People who live in certain urban areas know this flow well: Once families have children old enough to enter kindergarten, they pack up and move to an area with a public school district that has a better reputation than the one where they currently live.

Trulia, a real estate website, attempted to track this tendency in a recent, fascinating blog post. Using 2010 U.S. Census Bureau data, the company compared the number of children ages 0 to 4 with the number of 5-to-9-year-olds living in every school district in the country.

The website suggests that if a school district is as attractive to parents of young children as it is to parents of elementary school-age children, the numbers of children in these two groups should be fairly equal, resulting in a ratio of 1. (Nationally, the blog post notes, the ratio is 1.01.) A ratio below 1 suggests that families are moving out of a given district, and a ratio above 1 suggests that families with elementary-age kids are moving into an area.

Trulia noted that districts with a ratio above 1 tend to have schools with higher GreatSchools rankings (and to find out more about how the GreatSchools site functions and where it gets its statistics, check out my article from April about the ratings website and its mission).

The 1-plus districts also tend to be less dense, and more affordable—though there were several pricey districts that also attracted families with school-age children.

I encourage you to read the whole post, but based on Trulia's methodology, the country's most desirable school district is Saratoga Union School District, a K-8 district of about 2,100 students in the San Francisco Bay area. The district has 2.38 elementary school students for every preschool student. Other highly desirable districts included Lovejoy Independent School District in suburban Dallas, and Cold Spring Harbor Central School District, in Suffolk County, N.Y.

In contrast, the 2,000-student Hoboken Schools in New Jersey has 39 elementary school students for every 100 preschool students, suggesting a flow of youngsters away from the district. Its ratio was the lowest among the districts exhibiting this trend. Other school districts with low ratios include Orchard Elementary School District in the San Francisco area, and Edgewater School District in New Jersey.
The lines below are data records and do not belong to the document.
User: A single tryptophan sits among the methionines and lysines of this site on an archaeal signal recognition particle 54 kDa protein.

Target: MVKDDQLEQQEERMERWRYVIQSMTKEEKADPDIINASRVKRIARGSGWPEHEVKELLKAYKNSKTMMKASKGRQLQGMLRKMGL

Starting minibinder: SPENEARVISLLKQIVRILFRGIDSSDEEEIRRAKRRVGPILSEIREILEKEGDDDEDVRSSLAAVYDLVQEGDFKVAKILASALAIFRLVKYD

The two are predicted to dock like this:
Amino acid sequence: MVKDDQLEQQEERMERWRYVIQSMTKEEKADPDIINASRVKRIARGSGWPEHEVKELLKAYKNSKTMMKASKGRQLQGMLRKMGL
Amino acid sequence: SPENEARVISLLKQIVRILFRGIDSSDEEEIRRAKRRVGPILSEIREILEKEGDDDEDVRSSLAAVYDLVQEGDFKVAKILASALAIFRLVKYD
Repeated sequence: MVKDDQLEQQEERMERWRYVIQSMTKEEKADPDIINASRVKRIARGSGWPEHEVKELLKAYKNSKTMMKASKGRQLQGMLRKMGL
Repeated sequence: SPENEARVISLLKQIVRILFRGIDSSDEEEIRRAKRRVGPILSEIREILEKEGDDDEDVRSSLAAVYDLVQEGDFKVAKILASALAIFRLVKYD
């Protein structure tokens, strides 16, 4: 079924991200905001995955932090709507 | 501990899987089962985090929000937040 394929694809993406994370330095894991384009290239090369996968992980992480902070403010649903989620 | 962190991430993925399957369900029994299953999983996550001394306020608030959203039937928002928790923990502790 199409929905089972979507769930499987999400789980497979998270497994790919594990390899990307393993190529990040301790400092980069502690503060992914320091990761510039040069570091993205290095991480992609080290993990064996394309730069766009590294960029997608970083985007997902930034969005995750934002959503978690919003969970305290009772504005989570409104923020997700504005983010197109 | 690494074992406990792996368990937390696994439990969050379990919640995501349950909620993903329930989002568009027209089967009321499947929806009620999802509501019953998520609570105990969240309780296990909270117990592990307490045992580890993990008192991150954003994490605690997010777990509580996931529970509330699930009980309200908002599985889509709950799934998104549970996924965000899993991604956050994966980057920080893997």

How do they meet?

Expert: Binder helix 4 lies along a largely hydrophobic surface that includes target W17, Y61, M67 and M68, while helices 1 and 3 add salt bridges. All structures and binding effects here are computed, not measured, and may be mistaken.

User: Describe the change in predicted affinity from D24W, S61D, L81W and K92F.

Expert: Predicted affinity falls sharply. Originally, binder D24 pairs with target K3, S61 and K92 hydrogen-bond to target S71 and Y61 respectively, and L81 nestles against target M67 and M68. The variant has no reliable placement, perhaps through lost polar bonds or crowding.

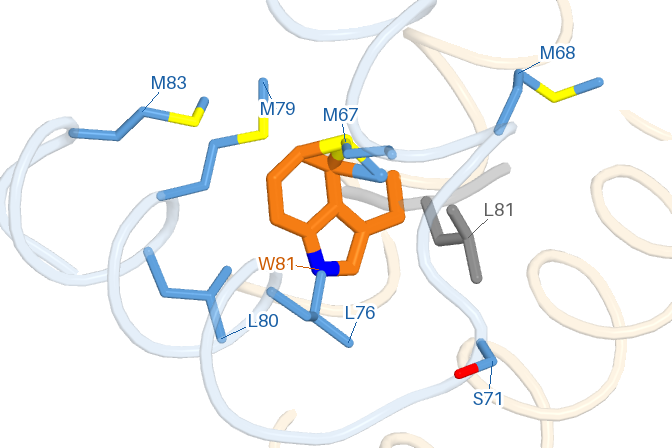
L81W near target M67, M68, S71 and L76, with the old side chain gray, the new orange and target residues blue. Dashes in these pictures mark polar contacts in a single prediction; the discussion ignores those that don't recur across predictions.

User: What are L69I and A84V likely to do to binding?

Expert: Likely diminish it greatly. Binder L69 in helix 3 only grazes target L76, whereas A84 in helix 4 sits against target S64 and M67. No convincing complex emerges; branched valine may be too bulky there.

Trulia goes on to note that big-city districts were not on the lists of either most- or least-favored districts. Some of the reasons this might be so, according to the blog post:

While the ratios are less than 1 for New York City (.91), Los Angeles Unified (.93), and Chicago (.89), they lose fewer school-age kids than Hoboken, Sunnyvale, Alexandria, and Cambridge. Why? One reason is that big-city districts often have big variations of school quality within them, including selective or magnet schools with strong reputations, which keep some families within the district. Another is that plenty of rich families in big cities send their kids to private school and don't need to move for better public schools. Finally, big cities have a disproportionate share of poorer families who rely on public transportation and other urban public services and therefore might not move to the suburbs that offer worse public services.